- _Prompt_: Only the lines below, from the one with "## 2. H:S103G" through the one with "## 3. H:W52H", are to be written out, exactly.
══ Records supplied ══
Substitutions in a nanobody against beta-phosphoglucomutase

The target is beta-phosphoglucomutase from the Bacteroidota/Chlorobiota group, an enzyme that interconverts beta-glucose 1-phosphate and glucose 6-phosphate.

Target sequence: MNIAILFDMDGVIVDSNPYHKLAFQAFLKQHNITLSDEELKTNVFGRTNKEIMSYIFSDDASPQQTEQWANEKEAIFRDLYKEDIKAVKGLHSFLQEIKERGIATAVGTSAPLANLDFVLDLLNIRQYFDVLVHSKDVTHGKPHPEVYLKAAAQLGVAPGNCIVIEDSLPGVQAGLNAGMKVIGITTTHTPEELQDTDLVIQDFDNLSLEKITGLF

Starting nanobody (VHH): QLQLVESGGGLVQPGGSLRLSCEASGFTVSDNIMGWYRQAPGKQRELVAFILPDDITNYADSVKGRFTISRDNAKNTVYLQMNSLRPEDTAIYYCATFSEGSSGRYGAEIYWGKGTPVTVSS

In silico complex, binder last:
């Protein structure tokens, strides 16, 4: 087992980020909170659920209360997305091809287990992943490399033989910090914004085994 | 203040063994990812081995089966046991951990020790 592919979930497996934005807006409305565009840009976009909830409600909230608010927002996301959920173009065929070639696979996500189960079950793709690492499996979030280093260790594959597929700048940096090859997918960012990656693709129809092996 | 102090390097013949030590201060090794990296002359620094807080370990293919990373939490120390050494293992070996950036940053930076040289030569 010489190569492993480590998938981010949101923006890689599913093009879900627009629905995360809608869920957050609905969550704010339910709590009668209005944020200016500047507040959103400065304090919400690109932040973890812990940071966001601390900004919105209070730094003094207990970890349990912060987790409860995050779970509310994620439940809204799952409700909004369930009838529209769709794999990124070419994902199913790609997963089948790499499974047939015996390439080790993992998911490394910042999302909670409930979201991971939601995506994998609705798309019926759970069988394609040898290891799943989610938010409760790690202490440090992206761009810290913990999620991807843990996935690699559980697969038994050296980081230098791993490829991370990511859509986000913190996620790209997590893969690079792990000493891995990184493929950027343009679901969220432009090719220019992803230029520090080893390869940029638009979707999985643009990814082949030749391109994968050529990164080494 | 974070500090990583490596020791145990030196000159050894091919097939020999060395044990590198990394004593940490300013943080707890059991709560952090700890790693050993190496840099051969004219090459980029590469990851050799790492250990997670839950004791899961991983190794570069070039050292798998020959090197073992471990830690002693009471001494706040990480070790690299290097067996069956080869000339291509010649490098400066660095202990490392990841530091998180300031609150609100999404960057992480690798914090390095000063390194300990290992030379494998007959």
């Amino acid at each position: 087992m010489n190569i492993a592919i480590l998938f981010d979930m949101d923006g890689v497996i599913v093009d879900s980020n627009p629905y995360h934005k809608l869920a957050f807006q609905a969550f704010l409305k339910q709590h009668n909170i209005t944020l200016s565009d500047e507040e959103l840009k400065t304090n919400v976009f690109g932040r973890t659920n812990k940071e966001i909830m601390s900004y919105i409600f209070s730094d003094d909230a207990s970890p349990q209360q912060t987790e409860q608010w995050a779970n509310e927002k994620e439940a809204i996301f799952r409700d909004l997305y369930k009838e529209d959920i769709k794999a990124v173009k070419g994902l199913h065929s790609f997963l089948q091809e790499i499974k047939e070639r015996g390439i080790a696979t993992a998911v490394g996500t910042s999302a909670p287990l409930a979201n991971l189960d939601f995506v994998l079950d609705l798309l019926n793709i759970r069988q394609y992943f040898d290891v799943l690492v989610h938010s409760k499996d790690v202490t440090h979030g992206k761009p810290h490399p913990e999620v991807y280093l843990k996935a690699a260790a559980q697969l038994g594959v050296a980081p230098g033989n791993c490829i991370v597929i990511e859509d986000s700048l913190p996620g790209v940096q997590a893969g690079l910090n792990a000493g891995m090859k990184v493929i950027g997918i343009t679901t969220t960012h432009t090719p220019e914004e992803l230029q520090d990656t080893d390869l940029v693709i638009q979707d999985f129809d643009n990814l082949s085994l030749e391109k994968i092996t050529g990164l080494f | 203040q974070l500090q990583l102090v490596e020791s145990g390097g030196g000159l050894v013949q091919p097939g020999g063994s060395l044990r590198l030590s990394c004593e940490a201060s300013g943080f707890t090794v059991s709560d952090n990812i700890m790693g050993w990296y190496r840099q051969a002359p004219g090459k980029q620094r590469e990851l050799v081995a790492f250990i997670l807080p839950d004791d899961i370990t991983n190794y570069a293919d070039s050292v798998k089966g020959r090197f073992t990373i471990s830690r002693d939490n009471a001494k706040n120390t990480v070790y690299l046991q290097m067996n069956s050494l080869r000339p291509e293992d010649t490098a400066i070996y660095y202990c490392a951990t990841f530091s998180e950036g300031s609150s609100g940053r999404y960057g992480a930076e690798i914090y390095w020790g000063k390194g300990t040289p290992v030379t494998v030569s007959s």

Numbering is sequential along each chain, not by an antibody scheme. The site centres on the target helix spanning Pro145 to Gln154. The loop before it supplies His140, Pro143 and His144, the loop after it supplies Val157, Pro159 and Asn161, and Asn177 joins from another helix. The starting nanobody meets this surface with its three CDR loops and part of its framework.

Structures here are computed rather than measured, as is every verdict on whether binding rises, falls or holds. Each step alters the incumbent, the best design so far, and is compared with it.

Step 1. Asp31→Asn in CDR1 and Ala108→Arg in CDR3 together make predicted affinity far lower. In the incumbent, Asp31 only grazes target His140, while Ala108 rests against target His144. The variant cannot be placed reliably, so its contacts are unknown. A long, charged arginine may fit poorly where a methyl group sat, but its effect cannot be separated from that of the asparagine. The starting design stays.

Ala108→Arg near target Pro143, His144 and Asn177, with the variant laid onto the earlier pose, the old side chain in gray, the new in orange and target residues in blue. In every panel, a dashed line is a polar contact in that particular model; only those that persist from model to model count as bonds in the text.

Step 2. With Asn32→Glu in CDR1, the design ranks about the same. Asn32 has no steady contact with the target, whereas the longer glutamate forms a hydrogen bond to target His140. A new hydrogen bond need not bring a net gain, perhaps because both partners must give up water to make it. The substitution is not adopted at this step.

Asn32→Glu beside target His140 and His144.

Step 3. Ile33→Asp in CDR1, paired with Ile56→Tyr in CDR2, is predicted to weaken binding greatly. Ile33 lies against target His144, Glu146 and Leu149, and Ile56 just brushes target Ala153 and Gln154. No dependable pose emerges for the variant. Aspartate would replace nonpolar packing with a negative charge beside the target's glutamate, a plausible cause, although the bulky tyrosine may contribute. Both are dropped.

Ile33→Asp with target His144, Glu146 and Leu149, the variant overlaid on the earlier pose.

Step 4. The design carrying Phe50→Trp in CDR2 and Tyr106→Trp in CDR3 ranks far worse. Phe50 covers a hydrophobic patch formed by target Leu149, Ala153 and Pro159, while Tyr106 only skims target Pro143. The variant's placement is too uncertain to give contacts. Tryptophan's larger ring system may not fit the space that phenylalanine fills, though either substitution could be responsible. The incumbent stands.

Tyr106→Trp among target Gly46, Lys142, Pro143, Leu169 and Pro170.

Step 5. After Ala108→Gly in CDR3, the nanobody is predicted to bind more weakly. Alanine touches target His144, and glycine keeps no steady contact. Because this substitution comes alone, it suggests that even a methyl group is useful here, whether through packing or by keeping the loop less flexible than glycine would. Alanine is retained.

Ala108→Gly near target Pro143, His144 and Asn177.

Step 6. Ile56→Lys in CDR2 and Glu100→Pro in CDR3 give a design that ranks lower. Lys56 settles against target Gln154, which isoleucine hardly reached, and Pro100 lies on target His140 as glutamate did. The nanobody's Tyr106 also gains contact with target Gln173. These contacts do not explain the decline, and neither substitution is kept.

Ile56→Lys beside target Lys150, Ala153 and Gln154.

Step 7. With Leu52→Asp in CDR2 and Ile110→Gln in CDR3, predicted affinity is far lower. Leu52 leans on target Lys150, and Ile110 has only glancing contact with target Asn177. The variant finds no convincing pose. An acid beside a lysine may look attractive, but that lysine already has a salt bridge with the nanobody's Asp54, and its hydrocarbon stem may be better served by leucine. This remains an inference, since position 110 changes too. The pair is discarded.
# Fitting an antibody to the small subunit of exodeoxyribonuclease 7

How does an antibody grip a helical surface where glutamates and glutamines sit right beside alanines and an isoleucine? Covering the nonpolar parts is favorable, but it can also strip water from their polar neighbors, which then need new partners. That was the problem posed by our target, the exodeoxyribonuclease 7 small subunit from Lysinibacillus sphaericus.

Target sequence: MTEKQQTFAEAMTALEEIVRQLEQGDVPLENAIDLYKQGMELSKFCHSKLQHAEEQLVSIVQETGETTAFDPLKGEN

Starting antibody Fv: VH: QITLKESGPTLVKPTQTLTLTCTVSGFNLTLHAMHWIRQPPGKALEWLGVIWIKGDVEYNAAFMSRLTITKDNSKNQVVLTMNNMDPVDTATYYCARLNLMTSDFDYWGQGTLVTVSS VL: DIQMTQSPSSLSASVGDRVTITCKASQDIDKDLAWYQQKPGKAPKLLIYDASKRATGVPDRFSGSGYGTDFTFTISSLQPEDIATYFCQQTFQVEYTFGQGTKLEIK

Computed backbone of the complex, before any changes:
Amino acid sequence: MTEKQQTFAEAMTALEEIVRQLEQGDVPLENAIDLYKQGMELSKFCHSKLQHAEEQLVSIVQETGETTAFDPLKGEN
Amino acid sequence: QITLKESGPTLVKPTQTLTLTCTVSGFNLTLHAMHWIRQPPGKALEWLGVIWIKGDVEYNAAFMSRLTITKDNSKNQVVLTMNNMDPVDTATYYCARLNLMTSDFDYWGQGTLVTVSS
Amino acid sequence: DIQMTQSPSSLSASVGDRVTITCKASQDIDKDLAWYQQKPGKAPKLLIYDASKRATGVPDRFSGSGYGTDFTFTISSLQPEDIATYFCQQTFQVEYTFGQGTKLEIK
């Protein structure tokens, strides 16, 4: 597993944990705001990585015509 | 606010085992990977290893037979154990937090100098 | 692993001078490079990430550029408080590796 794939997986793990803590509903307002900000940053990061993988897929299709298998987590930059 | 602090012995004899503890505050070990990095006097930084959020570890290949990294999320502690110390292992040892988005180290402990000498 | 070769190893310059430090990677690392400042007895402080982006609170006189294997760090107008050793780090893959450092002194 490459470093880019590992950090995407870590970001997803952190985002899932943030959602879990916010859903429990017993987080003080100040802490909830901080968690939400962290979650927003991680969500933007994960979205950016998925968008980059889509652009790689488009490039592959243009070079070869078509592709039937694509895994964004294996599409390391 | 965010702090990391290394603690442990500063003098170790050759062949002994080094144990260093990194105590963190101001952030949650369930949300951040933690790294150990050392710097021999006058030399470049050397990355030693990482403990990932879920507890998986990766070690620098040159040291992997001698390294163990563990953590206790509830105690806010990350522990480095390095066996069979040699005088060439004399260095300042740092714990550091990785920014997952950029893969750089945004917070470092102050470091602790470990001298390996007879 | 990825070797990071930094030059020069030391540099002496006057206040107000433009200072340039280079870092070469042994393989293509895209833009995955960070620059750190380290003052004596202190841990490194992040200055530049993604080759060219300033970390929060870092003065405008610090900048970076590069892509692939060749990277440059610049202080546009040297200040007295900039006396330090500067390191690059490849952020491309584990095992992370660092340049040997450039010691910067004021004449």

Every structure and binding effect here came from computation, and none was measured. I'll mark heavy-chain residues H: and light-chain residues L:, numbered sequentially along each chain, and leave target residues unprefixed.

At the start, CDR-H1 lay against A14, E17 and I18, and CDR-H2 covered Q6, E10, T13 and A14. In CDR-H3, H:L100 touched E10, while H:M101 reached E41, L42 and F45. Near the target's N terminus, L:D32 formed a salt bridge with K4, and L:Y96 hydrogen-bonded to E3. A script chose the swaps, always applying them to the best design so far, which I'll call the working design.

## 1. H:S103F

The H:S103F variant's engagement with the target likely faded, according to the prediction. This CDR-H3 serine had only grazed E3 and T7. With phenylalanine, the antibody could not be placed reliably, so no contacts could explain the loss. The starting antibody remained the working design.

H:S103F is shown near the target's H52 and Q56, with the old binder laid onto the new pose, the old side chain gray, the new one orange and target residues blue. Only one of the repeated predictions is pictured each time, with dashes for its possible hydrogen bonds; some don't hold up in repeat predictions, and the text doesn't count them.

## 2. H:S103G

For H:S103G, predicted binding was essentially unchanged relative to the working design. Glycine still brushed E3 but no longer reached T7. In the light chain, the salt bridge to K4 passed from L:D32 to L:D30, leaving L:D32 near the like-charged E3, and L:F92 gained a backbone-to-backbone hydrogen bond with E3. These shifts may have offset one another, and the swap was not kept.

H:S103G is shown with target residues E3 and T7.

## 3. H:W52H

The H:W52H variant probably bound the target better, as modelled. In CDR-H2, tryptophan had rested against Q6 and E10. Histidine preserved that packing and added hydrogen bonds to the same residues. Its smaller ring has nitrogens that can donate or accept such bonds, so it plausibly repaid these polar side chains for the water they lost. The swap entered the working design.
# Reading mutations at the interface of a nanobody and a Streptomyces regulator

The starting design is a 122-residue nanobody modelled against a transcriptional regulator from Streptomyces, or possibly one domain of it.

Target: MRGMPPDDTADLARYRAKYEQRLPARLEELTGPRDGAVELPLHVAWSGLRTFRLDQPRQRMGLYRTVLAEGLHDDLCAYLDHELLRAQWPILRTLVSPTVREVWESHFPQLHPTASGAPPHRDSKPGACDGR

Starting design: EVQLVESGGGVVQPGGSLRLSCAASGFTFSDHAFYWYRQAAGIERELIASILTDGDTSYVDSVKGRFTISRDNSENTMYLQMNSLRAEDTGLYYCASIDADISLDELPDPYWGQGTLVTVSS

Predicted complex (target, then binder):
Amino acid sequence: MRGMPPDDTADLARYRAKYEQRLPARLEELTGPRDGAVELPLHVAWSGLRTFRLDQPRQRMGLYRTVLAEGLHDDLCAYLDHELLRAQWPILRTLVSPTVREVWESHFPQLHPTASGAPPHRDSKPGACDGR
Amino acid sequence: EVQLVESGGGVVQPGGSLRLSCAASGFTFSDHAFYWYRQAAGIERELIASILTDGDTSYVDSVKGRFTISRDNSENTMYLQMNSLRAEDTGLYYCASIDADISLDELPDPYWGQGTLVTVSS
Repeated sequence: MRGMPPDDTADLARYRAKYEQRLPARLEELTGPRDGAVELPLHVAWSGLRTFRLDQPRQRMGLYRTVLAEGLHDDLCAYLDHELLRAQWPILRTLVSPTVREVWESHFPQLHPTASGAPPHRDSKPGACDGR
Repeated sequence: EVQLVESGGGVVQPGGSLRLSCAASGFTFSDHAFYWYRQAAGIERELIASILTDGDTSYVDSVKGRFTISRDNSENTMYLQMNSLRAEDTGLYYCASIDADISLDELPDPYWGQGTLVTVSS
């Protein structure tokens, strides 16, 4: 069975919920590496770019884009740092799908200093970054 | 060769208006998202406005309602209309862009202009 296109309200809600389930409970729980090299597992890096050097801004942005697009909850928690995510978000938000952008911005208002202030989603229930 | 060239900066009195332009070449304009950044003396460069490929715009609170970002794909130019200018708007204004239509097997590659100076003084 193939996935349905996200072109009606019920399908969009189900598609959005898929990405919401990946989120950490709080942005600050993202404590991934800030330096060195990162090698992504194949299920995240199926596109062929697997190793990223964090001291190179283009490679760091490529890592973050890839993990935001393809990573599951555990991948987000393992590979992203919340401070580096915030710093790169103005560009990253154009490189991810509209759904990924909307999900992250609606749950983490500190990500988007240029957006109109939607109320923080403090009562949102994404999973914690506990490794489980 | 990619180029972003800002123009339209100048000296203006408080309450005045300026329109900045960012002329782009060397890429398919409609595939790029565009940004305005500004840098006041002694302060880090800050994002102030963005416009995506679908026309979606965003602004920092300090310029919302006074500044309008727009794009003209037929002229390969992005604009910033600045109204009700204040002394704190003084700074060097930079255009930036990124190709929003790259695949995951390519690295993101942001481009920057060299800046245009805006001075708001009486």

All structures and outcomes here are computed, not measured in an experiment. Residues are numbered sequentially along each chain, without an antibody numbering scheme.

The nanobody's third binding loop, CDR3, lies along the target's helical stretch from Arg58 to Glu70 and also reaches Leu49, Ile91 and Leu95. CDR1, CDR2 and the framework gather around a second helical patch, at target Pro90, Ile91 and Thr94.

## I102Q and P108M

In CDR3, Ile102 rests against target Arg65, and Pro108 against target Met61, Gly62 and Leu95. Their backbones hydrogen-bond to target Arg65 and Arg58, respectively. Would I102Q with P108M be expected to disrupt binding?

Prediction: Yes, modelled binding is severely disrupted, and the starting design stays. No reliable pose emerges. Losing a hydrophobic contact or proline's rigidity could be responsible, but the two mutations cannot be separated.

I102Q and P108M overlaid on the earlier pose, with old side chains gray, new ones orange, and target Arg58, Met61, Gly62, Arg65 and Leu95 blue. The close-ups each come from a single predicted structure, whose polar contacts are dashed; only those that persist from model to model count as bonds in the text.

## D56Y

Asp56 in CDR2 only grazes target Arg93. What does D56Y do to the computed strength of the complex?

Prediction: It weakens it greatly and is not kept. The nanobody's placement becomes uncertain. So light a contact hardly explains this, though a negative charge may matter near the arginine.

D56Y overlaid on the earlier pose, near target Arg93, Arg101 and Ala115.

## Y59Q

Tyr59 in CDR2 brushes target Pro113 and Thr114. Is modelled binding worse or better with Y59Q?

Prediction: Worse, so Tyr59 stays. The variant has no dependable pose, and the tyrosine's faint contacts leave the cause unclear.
═══
- _Result_:
## 2. H:S103G

For H:S103G, predicted binding was essentially unchanged relative to the working design. Glycine still brushed E3 but no longer reached T7. In the light chain, the salt bridge to K4 passed from L:D32 to L:D30, leaving L:D32 near the like-charged E3, and L:F92 gained a backbone-to-backbone hydrogen bond with E3. These shifts may have offset one another, and the swap was not kept.

H:S103G is shown with target residues E3 and T7.

## 3. H:W52H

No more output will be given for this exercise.